Return the following data exactly, with all pictures left out.

[[ DATA SUPPLIED, beginning ]]

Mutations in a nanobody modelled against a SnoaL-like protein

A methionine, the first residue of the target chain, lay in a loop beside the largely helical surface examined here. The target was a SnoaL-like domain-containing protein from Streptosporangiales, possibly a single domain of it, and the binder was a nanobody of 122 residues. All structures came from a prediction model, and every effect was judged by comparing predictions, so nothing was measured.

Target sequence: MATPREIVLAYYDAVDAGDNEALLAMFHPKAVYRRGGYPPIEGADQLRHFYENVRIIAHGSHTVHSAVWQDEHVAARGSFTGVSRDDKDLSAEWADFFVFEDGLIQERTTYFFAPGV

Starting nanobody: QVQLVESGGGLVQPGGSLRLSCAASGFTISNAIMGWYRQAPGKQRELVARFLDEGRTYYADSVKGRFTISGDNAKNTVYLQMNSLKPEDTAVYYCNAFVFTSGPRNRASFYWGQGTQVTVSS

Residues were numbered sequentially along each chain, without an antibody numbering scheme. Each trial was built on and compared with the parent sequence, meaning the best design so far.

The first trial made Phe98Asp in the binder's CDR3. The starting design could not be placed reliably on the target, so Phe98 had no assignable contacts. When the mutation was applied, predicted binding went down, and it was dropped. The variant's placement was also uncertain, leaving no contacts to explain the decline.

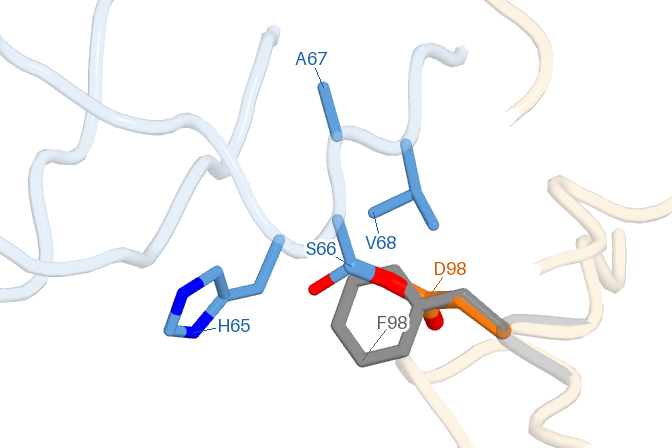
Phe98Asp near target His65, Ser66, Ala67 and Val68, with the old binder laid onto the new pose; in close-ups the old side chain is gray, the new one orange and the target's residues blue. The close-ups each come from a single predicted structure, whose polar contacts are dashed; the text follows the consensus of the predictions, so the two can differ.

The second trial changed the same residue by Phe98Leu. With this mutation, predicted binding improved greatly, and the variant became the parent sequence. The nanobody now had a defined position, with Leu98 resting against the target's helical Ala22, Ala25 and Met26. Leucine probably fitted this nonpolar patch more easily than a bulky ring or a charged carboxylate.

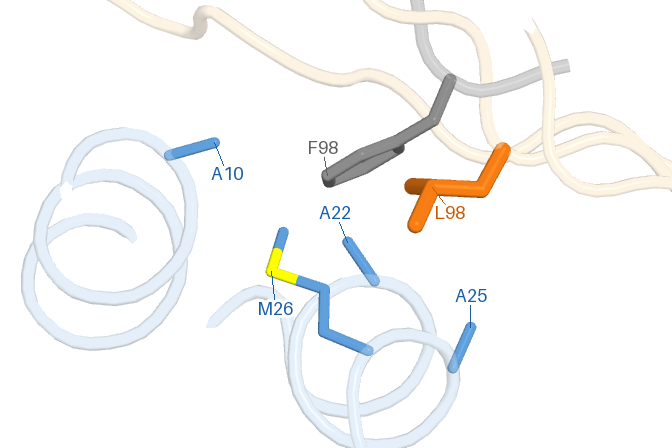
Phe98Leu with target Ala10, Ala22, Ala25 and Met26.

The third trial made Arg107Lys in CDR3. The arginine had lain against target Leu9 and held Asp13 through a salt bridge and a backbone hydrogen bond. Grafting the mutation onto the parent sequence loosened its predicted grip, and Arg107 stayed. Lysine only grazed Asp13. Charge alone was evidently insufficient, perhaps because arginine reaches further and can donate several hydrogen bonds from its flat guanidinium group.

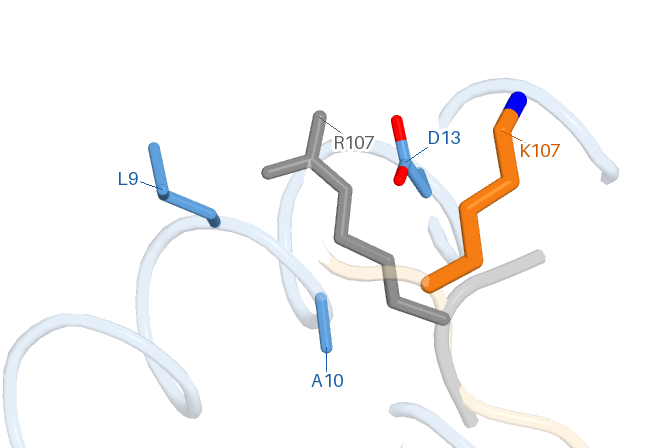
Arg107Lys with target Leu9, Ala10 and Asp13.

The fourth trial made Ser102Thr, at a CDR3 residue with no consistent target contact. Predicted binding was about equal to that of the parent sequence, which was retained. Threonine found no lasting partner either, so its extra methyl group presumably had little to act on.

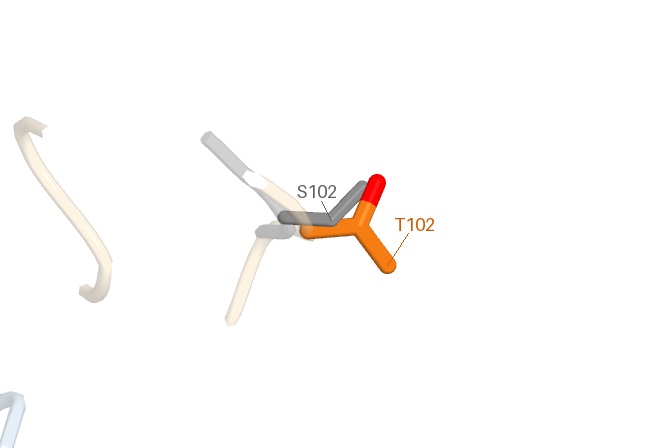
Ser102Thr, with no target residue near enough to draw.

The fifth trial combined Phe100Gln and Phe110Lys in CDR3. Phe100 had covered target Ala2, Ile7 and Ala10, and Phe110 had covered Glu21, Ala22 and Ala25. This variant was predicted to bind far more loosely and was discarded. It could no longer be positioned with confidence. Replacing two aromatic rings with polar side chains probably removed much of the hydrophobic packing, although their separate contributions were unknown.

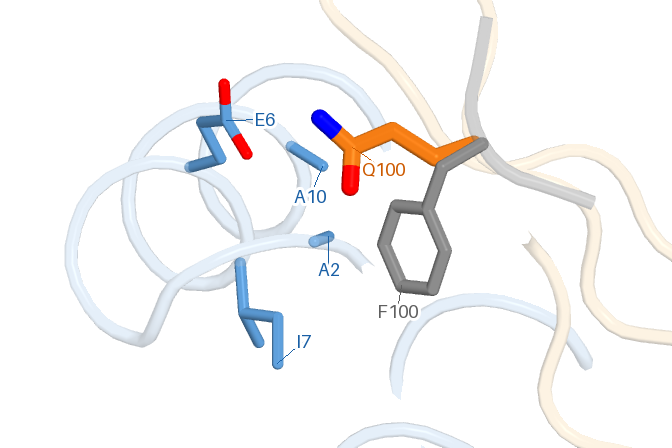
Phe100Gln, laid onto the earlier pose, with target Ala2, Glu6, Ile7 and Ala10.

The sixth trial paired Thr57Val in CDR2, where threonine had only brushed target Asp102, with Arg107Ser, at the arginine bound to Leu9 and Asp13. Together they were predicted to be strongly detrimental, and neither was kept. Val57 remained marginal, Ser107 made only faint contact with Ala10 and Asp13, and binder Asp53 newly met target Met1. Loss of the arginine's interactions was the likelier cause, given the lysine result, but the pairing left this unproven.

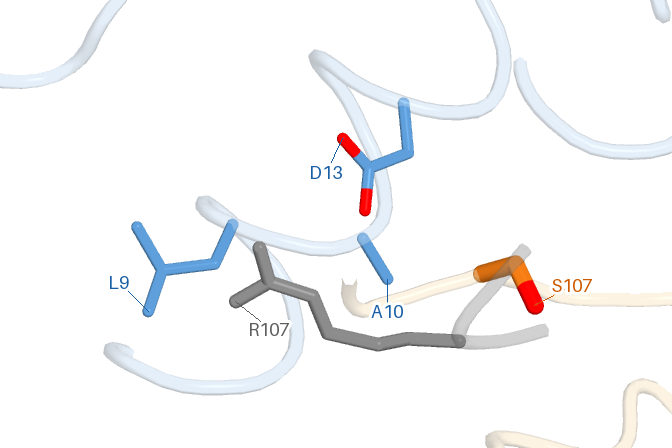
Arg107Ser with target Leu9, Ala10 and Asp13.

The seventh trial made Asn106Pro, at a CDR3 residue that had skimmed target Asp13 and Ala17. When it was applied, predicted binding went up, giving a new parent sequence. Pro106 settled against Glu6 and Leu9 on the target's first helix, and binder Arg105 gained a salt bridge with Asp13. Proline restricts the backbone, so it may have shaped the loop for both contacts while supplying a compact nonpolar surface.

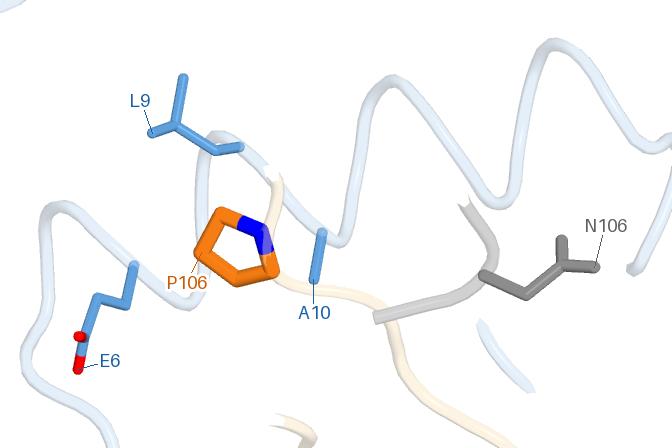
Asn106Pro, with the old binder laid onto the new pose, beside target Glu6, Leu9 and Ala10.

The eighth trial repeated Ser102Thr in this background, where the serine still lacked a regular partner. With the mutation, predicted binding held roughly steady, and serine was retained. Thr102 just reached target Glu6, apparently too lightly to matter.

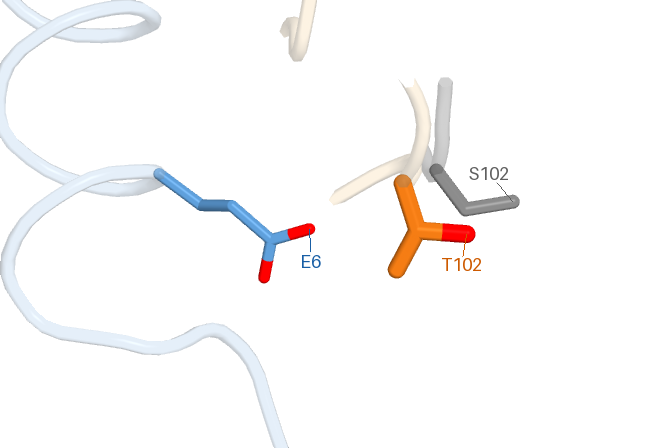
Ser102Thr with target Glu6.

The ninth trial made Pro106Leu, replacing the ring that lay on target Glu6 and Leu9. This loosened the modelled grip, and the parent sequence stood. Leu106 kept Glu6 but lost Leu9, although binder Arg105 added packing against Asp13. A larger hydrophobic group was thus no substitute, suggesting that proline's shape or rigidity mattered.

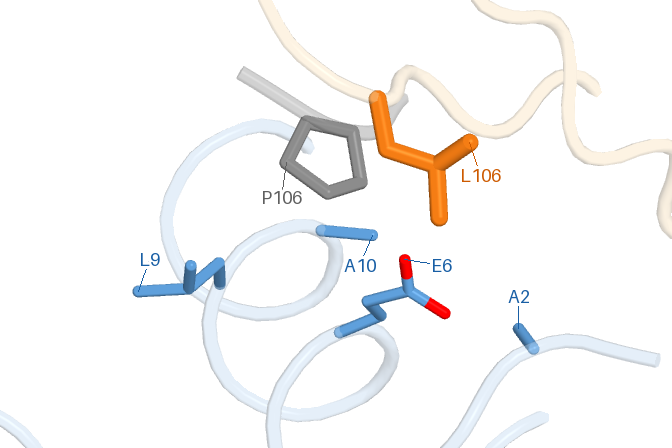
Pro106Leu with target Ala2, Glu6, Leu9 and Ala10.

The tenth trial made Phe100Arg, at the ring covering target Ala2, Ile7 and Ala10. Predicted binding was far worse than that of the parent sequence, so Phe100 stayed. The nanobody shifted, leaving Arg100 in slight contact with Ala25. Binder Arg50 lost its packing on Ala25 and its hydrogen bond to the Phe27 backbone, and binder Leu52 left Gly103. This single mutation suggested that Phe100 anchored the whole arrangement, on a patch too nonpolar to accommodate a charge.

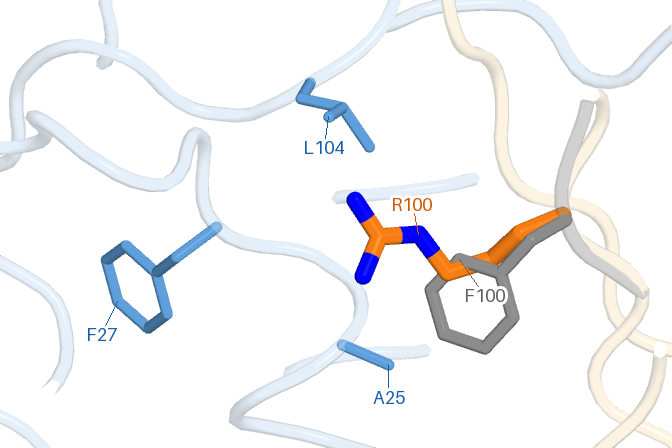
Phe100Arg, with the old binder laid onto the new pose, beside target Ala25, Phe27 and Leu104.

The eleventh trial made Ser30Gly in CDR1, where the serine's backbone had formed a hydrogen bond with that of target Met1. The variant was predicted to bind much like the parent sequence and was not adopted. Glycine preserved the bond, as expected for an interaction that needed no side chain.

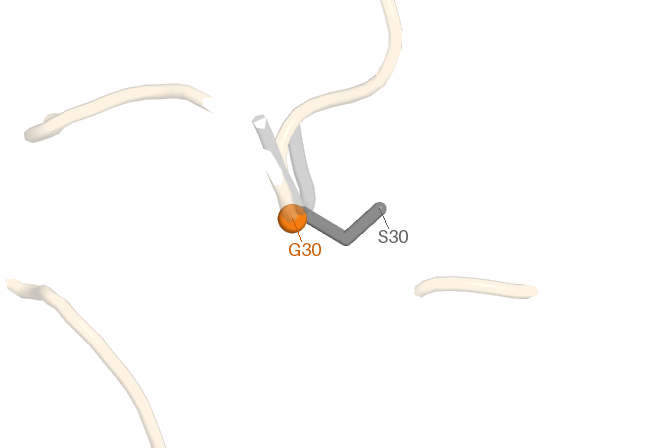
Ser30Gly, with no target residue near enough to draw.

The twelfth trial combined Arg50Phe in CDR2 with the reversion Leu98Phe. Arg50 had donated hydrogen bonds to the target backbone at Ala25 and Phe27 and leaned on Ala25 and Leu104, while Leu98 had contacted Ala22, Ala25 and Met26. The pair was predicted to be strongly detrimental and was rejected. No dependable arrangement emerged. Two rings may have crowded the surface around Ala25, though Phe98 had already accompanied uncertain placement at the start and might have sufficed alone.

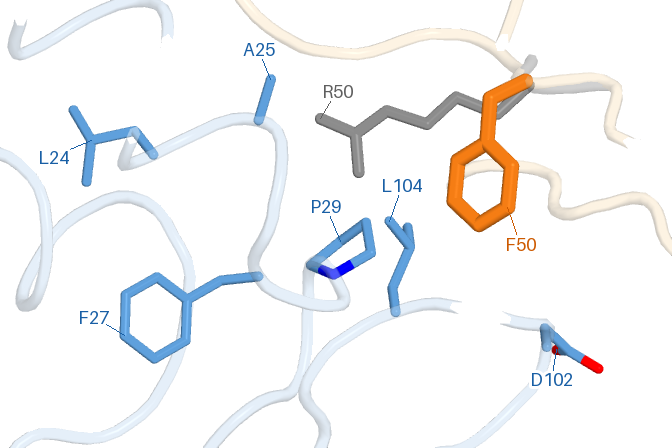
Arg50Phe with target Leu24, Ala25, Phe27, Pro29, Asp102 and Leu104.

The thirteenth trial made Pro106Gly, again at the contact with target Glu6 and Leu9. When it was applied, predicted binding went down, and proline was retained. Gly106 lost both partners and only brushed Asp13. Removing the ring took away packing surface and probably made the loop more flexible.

[[ DATA SUPPLIED, end ]]

COMPLETED EXERCISE
Mutations in a nanobody modelled against a SnoaL-like protein

A methionine, the first residue of the target chain, lay in a loop beside the largely helical surface examined here. The target was a SnoaL-like domain-containing protein from Streptosporangiales, possibly a single domain of it, and the binder was a nanobody of 122 residues. All structures came from a prediction model, and every effect was judged by comparing predictions, so nothing was measured.

Target sequence: MATPREIVLAYYDAVDAGDNEALLAMFHPKAVYRRGGYPPIEGADQLRHFYENVRIIAHGSHTVHSAVWQDEHVAARGSFTGVSRDDKDLSAEWADFFVFEDGLIQERTTYFFAPGV

Starting nanobody: QVQLVESGGGLVQPGGSLRLSCAASGFTISNAIMGWYRQAPGKQRELVARFLDEGRTYYADSVKGRFTISGDNAKNTVYLQMNSLKPEDTAVYYCNAFVFTSGPRNRASFYWGQGTQVTVSS

Residues were numbered sequentially along each chain, without an antibody numbering scheme. Each trial was built on and compared with the parent sequence, meaning the best design so far.

The first trial made Phe98Asp in the binder's CDR3. The starting design could not be placed reliably on the target, so Phe98 had no assignable contacts. When the mutation was applied, predicted binding went down, and it was dropped. The variant's placement was also uncertain, leaving no contacts to explain the decline.

Phe98Asp near target His65, Ser66, Ala67 and Val68, with the old binder laid onto the new pose; in close-ups the old side chain is gray, the new one orange and the target's residues blue. The close-ups each come from a single predicted structure, whose polar contacts are dashed; the text follows the consensus of the predictions, so the two can differ.

The second trial changed the same residue by Phe98Leu. With this mutation, predicted binding improved greatly, and the variant became the parent sequence. The nanobody now had a defined position, with Leu98 resting against the target's helical Ala22, Ala25 and Met26. Leucine probably fitted this nonpolar patch more easily than a bulky ring or a charged carboxylate.

Phe98Leu with target Ala10, Ala22, Ala25 and Met26.

The third trial made Arg107Lys in CDR3. The arginine had lain against target Leu9 and held Asp13 through a salt bridge and a backbone hydrogen bond. Grafting the mutation onto the parent sequence loosened its predicted grip, and Arg107 stayed. Lysine only grazed Asp13. Charge alone was evidently insufficient, perhaps because arginine reaches further and can donate several hydrogen bonds from its flat guanidinium group.

Arg107Lys with target Leu9, Ala10 and Asp13.

The fourth trial made Ser102Thr, at a CDR3 residue with no consistent target contact. Predicted binding was about equal to that of the parent sequence, which was retained. Threonine found no lasting partner either, so its extra methyl group presumably had little to act on.

Ser102Thr, with no target residue near enough to draw.

The fifth trial combined Phe100Gln and Phe110Lys in CDR3. Phe100 had covered target Ala2, Ile7 and Ala10, and Phe110 had covered Glu21, Ala22 and Ala25. This variant was predicted to bind far more loosely and was discarded. It could no longer be positioned with confidence. Replacing two aromatic rings with polar side chains probably removed much of the hydrophobic packing, although their separate contributions were unknown.

Phe100Gln, laid onto the earlier pose, with target Ala2, Glu6, Ile7 and Ala10.

The sixth trial paired Thr57Val in CDR2, where threonine had only brushed target Asp102, with Arg107Ser, at the arginine bound to Leu9 and Asp13. Together they were predicted to be strongly detrimental, and neither was kept. Val57 remained marginal, Ser107 made only faint contact with Ala10 and Asp13, and binder Asp53 newly met target Met1. Loss of the arginine's interactions was the likelier cause, given the lysine result, but the pairing left this unproven.

Arg107Ser with target Leu9, Ala10 and Asp13.

The seventh trial made Asn106Pro, at a CDR3 residue that had skimmed target Asp13 and Ala17. When it was applied, predicted binding went up, giving a new parent sequence. Pro106 settled against Glu6 and Leu9 on the target's first helix, and binder Arg105 gained a salt bridge with Asp13. Proline restricts the backbone, so it may have shaped the loop for both contacts while supplying a compact nonpolar surface.

Asn106Pro, with the old binder laid onto the new pose, beside target Glu6, Leu9 and Ala10.

The eighth trial repeated Ser102Thr in this background, where the serine still lacked a regular partner. With the mutation, predicted binding held roughly steady, and serine was retained. Thr102 just reached target Glu6, apparently too lightly to matter.

Ser102Thr with target Glu6.

The ninth trial made Pro106Leu, replacing the ring that lay on target Glu6 and Leu9. This loosened the modelled grip, and the parent sequence stood. Leu106 kept Glu6 but lost Leu9, although binder Arg105 added packing against Asp13. A larger hydrophobic group was thus no substitute, suggesting that proline's shape or rigidity mattered.

Pro106Leu with target Ala2, Glu6, Leu9 and Ala10.

The tenth trial made Phe100Arg, at the ring covering target Ala2, Ile7 and Ala10. Predicted binding was far worse than that of the parent sequence, so Phe100 stayed. The nanobody shifted, leaving Arg100 in slight contact with Ala25. Binder Arg50 lost its packing on Ala25 and its hydrogen bond to the Phe27 backbone, and binder Leu52 left Gly103. This single mutation suggested that Phe100 anchored the whole arrangement, on a patch too nonpolar to accommodate a charge.

Phe100Arg, with the old binder laid onto the new pose, beside target Ala25, Phe27 and Leu104.

The eleventh trial made Ser30Gly in CDR1, where the serine's backbone had formed a hydrogen bond with that of target Met1. The variant was predicted to bind much like the parent sequence and was not adopted. Glycine preserved the bond, as expected for an interaction that needed no side chain.

Ser30Gly, with no target residue near enough to draw.

The twelfth trial combined Arg50Phe in CDR2 with the reversion Leu98Phe. Arg50 had donated hydrogen bonds to the target backbone at Ala25 and Phe27 and leaned on Ala25 and Leu104, while Leu98 had contacted Ala22, Ala25 and Met26. The pair was predicted to be strongly detrimental and was rejected. No dependable arrangement emerged. Two rings may have crowded the surface around Ala25, though Phe98 had already accompanied uncertain placement at the start and might have sufficed alone.

Arg50Phe with target Leu24, Ala25, Phe27, Pro29, Asp102 and Leu104.

The thirteenth trial made Pro106Gly, again at the contact with target Glu6 and Leu9. When it was applied, predicted binding went down, and proline was retained. Gly106 lost both partners and only brushed Asp13. Removing the ring took away packing surface and probably made the loop more flexible.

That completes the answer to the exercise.